靠在榻前浅眠的太后缓缓睁开眼,看着逆着光走进来的晏九黎,好一会儿才认出她来。
宫人全部跪了下来。
曹嬷嬷扶着太后坐起身,拿过一个软枕靠在她身后,然后转身对着晏九黎行礼。
晏九黎没说话,径自走到她对面的榻上坐了下来。
“赵长泽前天在刑部挨了顿鞭子,被打得奄奄一息。”晏九黎神色淡淡,声音也清冷若雪,“大牢里环境恶劣,饮食简陋,赵长泽又身受重伤,若没有大夫好好治疗,他的身体会迅速衰败下去。赵国舅长子已逝,若再失去这个儿子,他会不会疯掉?”
太后死死盯着她的脸:“晏九黎,你真是狠毒得让人心惊。”
晏九黎细不可察地笑了笑,笑意比寒霜还冷:“我的狠毒在太后面前,应该不值一提。”
太后瞳眸骤缩:“你什么意思?”
晏九黎放松身体斜倚下来,提起桌上的茶壶给自己倒了盏茶,慢条斯理地啜了一口,然后才抬眼看着眼前这个苍老憔悴的女人。
“本宫近日一直在想,若是把赵国舅拉到刑场上,用利刃把他身上的肉一片片割下来,让他哀嚎三天三夜再咽下最后一口气,不知太后会是什么反应。
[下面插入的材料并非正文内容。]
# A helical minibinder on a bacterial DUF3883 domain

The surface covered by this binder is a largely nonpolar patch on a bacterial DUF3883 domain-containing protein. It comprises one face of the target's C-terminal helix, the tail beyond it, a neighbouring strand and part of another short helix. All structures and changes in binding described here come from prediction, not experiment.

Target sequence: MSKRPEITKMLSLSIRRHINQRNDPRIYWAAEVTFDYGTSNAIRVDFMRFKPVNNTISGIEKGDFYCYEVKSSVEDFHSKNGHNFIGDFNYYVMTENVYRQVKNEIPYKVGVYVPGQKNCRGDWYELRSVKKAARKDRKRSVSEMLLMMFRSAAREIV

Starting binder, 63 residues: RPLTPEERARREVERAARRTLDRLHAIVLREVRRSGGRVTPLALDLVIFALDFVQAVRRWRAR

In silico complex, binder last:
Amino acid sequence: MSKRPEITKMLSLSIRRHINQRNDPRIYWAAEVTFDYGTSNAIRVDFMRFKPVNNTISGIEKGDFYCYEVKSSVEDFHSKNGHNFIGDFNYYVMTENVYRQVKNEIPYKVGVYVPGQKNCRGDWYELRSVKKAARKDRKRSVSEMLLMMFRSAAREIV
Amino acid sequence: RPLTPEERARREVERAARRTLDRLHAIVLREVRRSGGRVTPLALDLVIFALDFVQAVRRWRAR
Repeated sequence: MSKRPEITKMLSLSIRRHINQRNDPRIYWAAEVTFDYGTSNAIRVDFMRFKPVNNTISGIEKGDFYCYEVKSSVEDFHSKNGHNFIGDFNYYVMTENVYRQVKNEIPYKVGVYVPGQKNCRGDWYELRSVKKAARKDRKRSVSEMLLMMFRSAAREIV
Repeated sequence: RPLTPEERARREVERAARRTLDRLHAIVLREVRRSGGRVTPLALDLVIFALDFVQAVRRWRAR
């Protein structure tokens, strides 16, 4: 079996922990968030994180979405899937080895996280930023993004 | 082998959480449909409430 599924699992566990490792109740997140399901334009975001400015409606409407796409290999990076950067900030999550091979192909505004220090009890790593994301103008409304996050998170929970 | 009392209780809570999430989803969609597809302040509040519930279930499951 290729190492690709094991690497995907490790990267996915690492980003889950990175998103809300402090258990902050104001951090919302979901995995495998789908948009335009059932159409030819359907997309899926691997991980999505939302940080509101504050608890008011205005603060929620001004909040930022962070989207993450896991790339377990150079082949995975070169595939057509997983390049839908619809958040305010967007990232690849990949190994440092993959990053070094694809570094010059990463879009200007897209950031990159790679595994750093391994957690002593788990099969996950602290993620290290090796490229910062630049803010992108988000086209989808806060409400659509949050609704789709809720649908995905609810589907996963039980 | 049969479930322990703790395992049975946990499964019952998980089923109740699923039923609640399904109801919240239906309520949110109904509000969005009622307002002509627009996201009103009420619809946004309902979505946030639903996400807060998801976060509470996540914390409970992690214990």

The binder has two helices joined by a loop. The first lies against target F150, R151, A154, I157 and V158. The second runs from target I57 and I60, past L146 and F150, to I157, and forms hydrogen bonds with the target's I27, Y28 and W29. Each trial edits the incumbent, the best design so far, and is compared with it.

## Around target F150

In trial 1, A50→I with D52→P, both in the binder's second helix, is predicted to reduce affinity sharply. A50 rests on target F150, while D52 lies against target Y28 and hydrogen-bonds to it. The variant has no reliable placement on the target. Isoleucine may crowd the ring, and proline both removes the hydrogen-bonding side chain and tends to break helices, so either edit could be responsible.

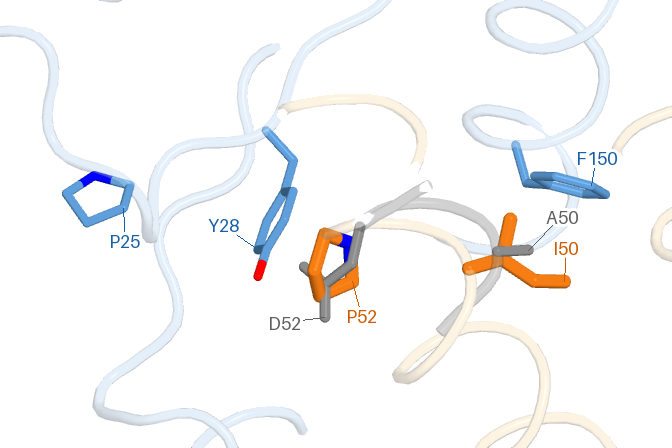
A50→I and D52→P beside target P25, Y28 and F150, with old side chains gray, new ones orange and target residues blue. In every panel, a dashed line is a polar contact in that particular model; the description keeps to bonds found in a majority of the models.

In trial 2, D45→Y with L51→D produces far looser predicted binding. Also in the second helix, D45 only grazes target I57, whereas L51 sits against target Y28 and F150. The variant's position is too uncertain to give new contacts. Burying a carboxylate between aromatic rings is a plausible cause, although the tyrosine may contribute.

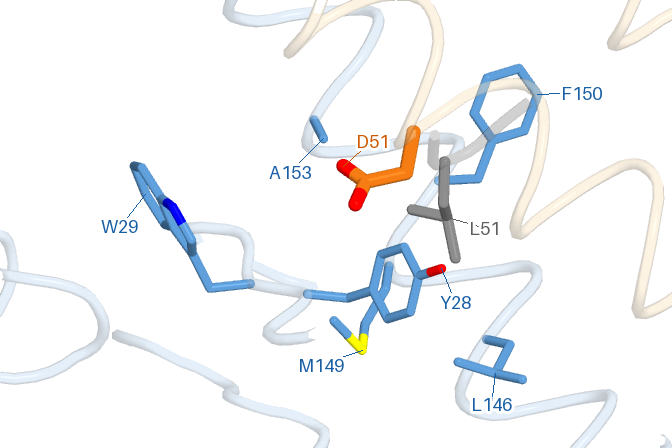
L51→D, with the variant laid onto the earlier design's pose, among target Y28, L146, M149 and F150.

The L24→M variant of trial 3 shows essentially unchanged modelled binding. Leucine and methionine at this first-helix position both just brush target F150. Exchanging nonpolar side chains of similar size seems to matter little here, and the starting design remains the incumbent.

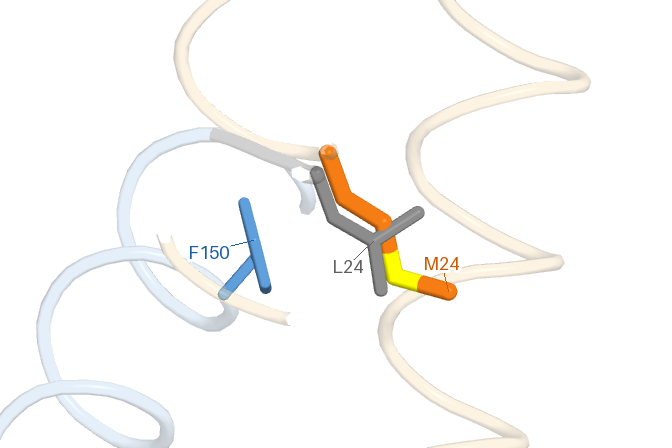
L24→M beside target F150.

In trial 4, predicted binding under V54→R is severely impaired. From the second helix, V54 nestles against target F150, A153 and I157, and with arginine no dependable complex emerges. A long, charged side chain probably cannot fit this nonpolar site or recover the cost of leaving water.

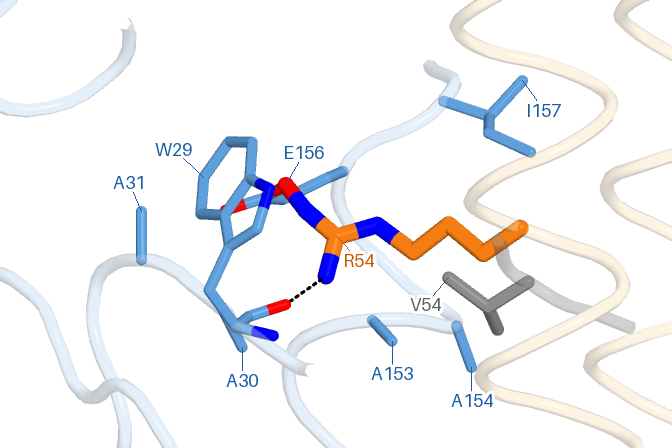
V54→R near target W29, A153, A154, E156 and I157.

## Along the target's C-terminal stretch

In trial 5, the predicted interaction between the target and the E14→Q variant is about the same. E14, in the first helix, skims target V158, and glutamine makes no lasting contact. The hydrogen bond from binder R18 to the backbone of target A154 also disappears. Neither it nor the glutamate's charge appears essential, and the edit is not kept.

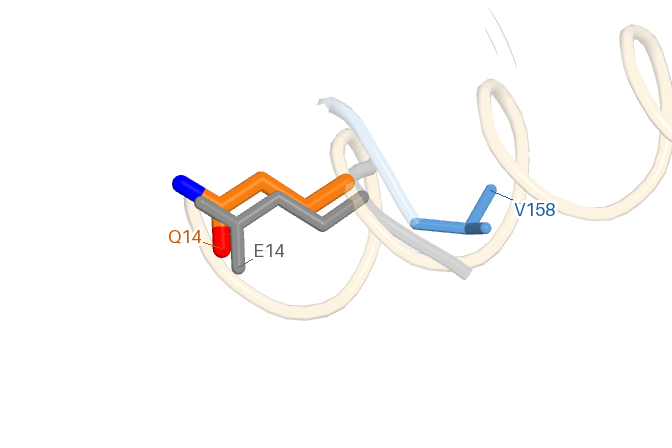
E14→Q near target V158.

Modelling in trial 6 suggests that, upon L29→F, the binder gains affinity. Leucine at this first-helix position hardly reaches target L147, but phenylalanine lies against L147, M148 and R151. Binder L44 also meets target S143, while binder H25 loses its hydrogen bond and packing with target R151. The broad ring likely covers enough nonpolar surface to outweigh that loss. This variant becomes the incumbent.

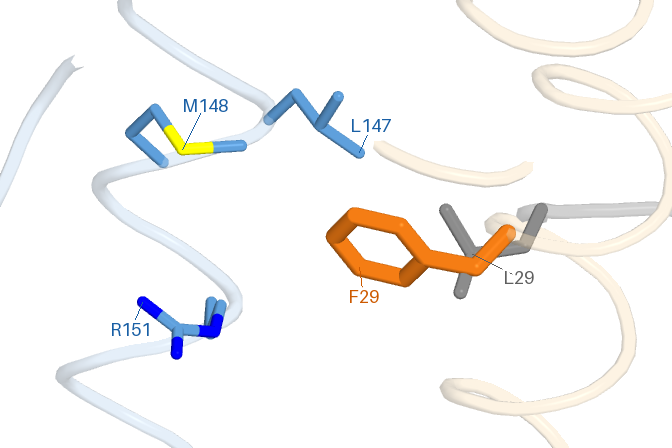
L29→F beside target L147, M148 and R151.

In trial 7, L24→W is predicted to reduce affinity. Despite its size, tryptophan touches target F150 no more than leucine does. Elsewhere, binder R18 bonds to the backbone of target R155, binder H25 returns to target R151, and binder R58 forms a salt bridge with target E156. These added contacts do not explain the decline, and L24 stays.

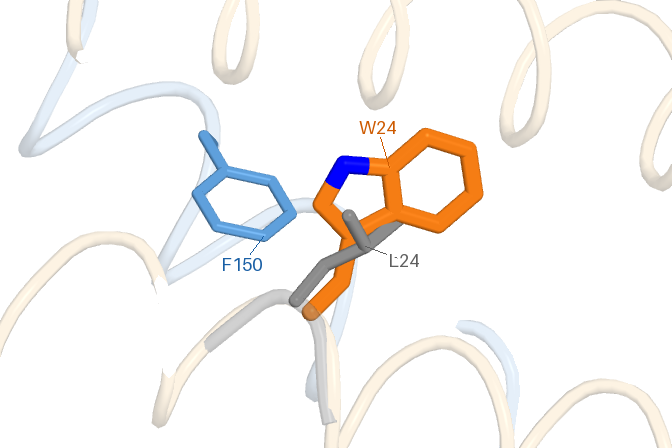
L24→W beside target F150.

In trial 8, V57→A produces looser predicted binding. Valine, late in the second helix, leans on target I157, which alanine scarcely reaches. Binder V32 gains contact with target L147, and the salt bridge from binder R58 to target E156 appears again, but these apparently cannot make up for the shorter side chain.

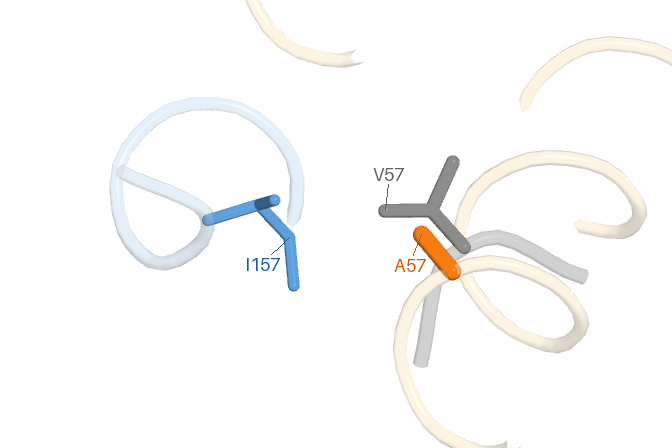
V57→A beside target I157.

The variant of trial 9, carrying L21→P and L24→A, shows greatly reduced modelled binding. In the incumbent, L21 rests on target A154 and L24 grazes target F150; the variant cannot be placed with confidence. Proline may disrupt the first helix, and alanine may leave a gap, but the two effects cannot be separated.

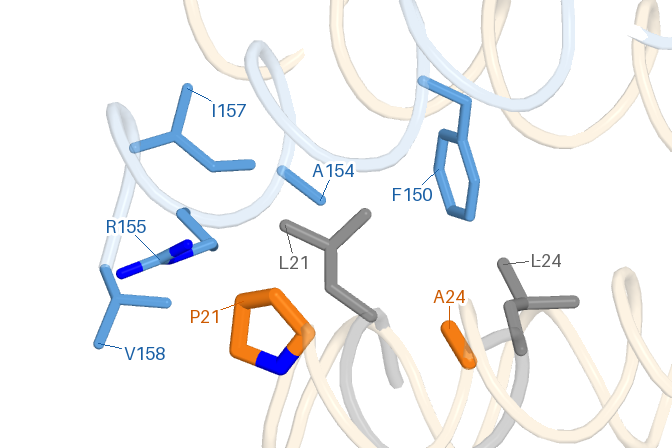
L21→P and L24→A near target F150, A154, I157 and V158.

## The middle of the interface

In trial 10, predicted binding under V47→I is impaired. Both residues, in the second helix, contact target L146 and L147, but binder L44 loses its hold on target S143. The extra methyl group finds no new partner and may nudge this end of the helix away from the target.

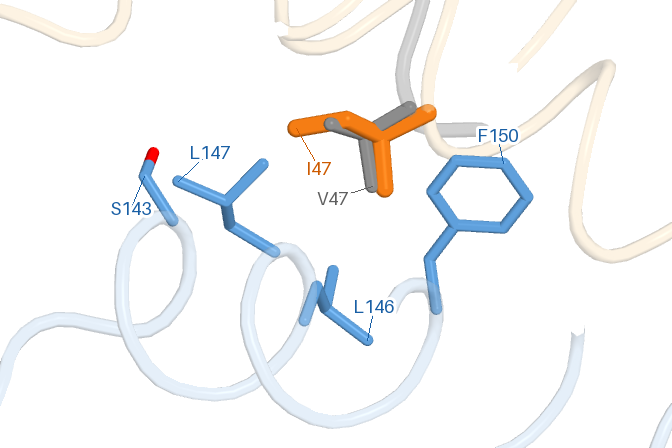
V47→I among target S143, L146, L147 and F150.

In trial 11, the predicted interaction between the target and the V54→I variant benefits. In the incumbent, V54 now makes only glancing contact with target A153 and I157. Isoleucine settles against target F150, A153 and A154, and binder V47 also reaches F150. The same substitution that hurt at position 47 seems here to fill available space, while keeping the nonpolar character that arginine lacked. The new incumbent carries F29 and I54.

”
“晏九黎!”太后脸色发青,眼神突然迸射出尖锐的怒火,“你为什么要这么做?赵家跟你到底有什么深仇大恨,你要如此报复他们?”
“赵家作的孽还少吗?”晏九黎反问,眼底寒光森森,“太后心里应该清楚赵家人做过什么,他们就该以最痛苦的方式死去!让他们去到地狱,好好问一问他们的父母,他们做了什么恶,会让子孙后代承受如此惨痛的惩罚?”
太后骇得脸色煞白,血色一点点从脸上褪去。
她此时憔悴不堪又惊惧不安的样子,已看不出一丝一毫属于太后该有的尊贵和高高在上,只剩下狼狈和绝望。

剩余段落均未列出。